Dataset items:
::::
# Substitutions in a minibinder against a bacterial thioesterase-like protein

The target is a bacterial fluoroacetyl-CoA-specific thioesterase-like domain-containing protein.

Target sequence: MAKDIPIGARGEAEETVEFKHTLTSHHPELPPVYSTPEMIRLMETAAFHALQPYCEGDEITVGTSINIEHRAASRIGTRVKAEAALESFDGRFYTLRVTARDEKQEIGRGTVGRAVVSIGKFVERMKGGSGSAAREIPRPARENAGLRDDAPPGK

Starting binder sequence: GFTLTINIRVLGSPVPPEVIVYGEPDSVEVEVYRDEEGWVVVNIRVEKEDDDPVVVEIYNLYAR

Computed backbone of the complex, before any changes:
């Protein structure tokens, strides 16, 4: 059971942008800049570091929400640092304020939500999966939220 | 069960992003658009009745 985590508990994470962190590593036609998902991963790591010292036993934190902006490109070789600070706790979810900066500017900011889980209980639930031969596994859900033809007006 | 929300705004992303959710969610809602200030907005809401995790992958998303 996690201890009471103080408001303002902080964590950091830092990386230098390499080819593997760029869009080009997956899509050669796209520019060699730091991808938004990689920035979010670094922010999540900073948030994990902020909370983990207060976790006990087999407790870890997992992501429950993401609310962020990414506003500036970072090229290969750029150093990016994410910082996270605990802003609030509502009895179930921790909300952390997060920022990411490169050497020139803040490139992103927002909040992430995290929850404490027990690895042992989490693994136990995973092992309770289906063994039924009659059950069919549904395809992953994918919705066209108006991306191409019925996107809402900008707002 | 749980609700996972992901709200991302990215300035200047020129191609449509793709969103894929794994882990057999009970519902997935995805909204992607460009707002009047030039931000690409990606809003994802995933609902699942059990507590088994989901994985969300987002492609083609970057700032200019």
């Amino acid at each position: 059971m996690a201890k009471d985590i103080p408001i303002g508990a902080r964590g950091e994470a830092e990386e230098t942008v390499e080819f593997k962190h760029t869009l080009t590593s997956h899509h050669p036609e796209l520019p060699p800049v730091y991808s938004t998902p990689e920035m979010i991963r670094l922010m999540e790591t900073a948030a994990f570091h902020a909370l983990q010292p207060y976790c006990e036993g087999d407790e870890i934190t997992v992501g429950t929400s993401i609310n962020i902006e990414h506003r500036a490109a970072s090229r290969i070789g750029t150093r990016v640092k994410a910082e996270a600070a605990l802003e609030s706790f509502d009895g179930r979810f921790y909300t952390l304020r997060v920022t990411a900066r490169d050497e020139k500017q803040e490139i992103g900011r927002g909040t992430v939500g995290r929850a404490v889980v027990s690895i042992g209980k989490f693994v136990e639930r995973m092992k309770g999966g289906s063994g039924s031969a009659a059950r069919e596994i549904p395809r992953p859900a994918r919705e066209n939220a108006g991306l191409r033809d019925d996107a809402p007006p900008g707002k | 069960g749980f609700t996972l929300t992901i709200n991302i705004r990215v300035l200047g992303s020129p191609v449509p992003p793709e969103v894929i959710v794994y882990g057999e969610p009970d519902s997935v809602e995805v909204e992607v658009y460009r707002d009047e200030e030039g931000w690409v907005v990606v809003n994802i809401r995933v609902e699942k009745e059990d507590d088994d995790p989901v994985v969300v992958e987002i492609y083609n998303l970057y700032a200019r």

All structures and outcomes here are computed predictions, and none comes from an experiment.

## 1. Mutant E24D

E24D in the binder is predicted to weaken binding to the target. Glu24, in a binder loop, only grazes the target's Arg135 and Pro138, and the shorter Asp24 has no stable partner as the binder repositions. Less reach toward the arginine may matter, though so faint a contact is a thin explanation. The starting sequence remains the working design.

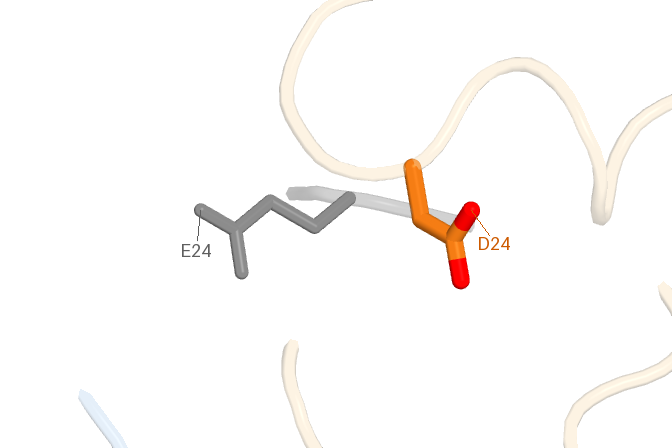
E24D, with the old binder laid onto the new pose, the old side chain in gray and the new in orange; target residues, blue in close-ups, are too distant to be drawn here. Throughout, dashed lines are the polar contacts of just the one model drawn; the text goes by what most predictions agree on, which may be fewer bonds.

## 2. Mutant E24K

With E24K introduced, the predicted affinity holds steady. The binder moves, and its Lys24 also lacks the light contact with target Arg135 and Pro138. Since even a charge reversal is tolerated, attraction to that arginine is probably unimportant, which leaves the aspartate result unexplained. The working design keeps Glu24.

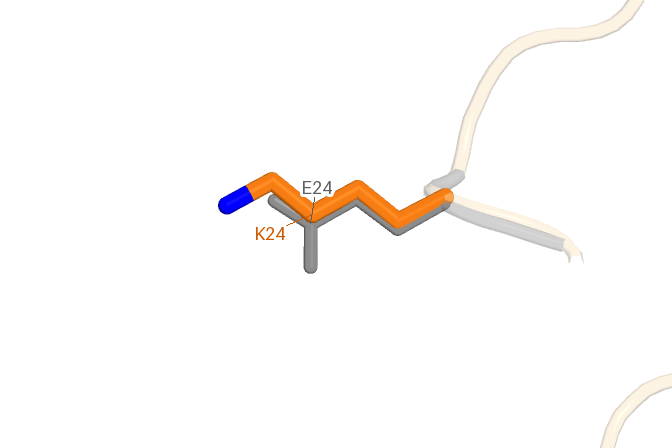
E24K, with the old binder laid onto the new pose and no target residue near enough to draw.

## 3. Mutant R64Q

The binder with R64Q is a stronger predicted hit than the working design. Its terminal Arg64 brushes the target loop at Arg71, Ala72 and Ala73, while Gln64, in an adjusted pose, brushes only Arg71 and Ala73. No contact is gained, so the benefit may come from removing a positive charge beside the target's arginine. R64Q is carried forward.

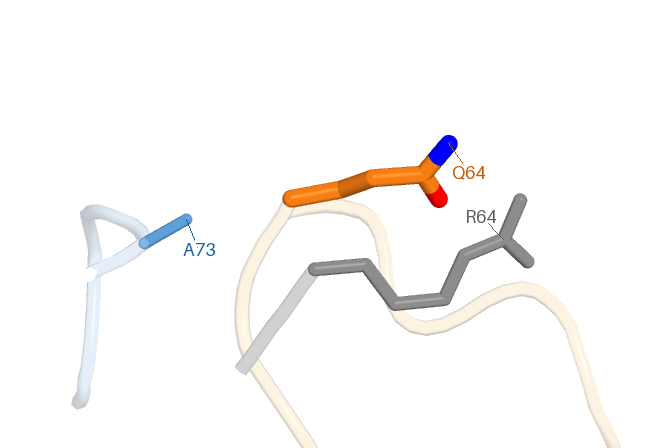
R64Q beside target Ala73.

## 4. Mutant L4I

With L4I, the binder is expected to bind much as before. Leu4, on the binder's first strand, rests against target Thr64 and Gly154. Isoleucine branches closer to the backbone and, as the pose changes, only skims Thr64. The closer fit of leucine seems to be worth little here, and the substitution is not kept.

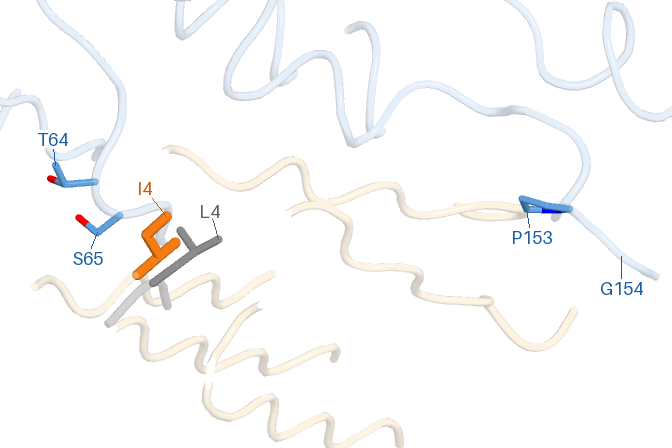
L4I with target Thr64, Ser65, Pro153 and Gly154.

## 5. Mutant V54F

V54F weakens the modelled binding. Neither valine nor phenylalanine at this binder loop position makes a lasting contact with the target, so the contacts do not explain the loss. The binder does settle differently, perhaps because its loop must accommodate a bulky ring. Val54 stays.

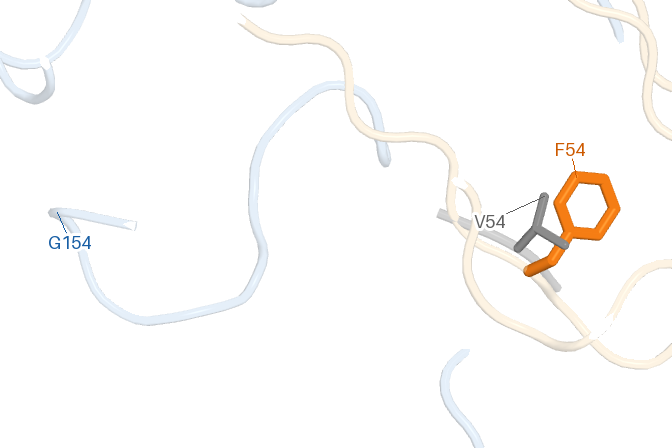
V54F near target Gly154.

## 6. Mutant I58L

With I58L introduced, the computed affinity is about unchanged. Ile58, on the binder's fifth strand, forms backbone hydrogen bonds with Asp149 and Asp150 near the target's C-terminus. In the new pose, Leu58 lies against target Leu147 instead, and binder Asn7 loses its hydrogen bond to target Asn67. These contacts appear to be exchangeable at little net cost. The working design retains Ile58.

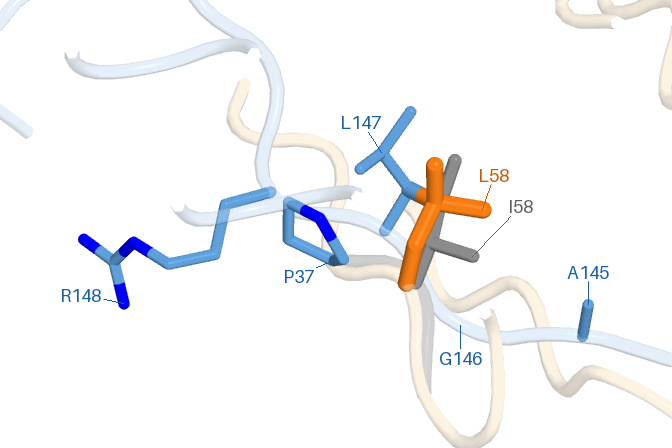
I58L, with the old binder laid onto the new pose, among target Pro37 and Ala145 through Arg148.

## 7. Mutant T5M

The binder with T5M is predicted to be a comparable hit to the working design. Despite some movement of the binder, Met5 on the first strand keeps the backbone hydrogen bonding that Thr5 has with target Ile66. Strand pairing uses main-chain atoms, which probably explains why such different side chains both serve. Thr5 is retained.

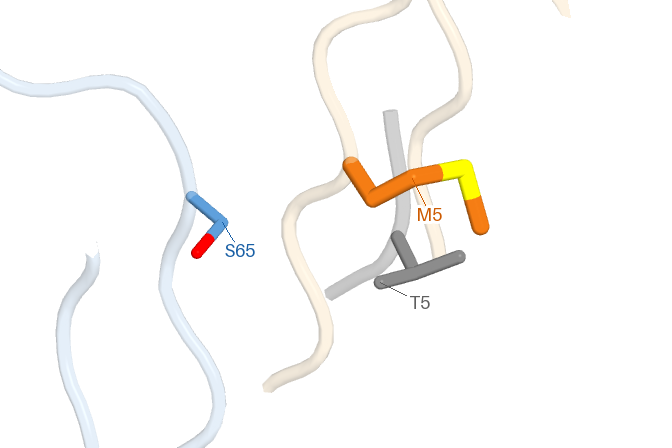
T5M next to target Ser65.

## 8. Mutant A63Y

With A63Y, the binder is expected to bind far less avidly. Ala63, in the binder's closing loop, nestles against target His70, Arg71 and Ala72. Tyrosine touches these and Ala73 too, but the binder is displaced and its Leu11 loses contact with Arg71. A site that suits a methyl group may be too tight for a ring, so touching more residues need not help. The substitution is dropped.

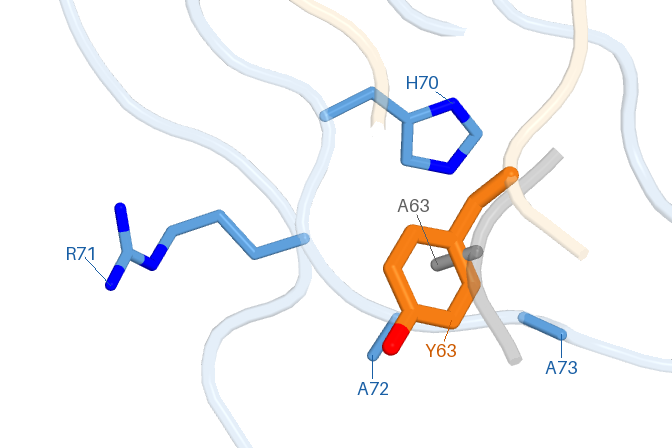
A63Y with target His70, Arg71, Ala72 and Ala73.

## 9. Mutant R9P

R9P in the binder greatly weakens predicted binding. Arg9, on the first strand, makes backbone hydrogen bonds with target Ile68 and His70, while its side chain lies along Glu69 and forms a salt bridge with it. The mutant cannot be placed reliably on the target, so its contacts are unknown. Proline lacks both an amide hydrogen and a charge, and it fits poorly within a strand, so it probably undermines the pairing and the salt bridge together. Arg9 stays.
::::
Task directions:
Using the data above, which lines fall from the one with "R64Q beside target Ala73." through the one with "V54F weakens the"? Repeat them exactly, ends included, minus any pictures.

Task answer:
R64Q beside target Ala73.

## 4. Mutant L4I

With L4I, the binder is expected to bind much as before. Leu4, on the binder's first strand, rests against target Thr64 and Gly154. Isoleucine branches closer to the backbone and, as the pose changes, only skims Thr64. The closer fit of leucine seems to be worth little here, and the substitution is not kept.

L4I with target Thr64, Ser65, Pro153 and Gly154.

## 5. Mutant V54F

V54F weakens the modelled binding. Neither valine nor phenylalanine at this binder loop position makes a lasting contact with the target, so the contacts do not explain the loss. The binder does settle differently, perhaps because its loop must accommodate a bulky ring. Val54 stays.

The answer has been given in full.